[WHAT IS NEEDED] Note each line of the entries that includes "QVQLVQSGAEVKKPGSSVKVSCKASGYSSEVAIIHWVRQAPGQGLEWIGYIFPAVGYIEYNQKFKDKATITADESTNTAYMELSSLRSEDTAVYYCARIGKKSSYWGQGTLVTVSS". Then copy those lines.

[RECORDS FOR PROCESSING]
________________________

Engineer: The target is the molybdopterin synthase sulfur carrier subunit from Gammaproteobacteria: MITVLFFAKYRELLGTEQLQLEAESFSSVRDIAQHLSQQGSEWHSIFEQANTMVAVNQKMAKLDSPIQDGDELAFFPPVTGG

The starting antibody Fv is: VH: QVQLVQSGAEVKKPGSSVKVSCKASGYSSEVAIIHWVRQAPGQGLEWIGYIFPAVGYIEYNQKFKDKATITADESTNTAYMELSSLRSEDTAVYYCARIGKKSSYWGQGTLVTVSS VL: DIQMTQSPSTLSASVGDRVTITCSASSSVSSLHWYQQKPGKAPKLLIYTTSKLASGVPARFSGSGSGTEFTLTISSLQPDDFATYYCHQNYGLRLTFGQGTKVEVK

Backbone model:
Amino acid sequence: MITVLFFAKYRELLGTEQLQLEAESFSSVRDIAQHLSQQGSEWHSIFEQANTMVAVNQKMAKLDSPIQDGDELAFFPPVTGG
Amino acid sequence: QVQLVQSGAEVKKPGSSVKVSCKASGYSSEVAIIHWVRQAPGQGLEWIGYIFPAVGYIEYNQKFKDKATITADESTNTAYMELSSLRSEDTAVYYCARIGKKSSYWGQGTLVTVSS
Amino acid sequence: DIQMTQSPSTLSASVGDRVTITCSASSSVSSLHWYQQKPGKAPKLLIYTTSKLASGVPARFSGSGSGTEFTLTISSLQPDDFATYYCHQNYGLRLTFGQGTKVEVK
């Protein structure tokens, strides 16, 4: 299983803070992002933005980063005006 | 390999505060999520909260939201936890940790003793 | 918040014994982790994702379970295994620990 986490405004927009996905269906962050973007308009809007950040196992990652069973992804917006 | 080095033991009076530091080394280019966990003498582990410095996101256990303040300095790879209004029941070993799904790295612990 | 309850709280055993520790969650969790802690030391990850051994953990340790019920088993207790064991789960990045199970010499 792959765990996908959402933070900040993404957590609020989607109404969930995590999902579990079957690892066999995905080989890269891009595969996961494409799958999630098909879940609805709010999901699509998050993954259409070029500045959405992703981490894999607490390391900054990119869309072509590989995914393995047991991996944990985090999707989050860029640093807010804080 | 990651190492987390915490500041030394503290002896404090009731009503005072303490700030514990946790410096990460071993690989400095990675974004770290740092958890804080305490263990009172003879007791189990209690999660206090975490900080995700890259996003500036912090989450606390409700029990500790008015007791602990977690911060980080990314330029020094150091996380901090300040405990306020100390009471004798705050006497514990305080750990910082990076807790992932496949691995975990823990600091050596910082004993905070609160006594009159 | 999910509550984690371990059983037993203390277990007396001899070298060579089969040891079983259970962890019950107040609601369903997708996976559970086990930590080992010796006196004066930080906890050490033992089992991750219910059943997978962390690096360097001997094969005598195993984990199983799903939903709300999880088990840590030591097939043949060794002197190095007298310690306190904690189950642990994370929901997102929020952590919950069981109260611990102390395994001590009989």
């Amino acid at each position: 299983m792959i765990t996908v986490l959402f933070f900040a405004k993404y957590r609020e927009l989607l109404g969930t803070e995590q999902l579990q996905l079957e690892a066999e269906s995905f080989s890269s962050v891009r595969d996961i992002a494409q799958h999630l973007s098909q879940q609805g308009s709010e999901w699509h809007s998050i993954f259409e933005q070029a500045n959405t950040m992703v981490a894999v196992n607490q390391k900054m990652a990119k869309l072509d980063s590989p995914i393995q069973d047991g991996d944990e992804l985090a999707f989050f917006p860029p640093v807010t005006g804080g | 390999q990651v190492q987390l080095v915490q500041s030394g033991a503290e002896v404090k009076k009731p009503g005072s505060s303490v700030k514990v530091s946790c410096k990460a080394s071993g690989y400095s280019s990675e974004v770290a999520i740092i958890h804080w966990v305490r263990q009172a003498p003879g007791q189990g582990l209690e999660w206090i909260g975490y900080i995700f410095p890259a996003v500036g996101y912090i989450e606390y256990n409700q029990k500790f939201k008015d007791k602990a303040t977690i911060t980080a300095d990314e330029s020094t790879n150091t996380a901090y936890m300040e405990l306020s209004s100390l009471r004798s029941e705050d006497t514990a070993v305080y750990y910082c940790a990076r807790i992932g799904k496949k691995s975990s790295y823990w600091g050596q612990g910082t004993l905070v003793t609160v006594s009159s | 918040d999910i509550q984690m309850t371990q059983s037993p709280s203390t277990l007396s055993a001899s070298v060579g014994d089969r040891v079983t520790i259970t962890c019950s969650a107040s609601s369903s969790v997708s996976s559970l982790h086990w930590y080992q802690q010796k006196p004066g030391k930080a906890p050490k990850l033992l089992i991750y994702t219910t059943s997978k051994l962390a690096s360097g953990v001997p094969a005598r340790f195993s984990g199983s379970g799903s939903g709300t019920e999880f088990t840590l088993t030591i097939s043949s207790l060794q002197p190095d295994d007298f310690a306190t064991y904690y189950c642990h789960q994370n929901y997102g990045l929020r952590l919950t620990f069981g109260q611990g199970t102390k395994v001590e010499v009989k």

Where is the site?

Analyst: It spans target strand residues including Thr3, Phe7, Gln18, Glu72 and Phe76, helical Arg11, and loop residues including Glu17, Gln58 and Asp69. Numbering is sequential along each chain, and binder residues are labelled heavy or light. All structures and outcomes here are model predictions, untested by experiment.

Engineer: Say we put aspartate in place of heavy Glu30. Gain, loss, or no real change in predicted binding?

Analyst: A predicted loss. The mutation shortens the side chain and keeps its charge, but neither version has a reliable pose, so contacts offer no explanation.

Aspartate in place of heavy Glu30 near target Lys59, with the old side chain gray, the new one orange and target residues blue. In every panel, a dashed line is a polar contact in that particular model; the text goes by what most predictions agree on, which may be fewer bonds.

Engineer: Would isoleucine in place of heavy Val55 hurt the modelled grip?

________________________

[YOUR SOLUTION]
The starting antibody Fv is: VH: QVQLVQSGAEVKKPGSSVKVSCKASGYSSEVAIIHWVRQAPGQGLEWIGYIFPAVGYIEYNQKFKDKATITADESTNTAYMELSSLRSEDTAVYYCARIGKKSSYWGQGTLVTVSS VL: DIQMTQSPSTLSASVGDRVTITCSASSSVSSLHWYQQKPGKAPKLLIYTTSKLASGVPARFSGSGSGTEFTLTISSLQPDDFATYYCHQNYGLRLTFGQGTKVEVK
Amino acid sequence: QVQLVQSGAEVKKPGSSVKVSCKASGYSSEVAIIHWVRQAPGQGLEWIGYIFPAVGYIEYNQKFKDKATITADESTNTAYMELSSLRSEDTAVYYCARIGKKSSYWGQGTLVTVSS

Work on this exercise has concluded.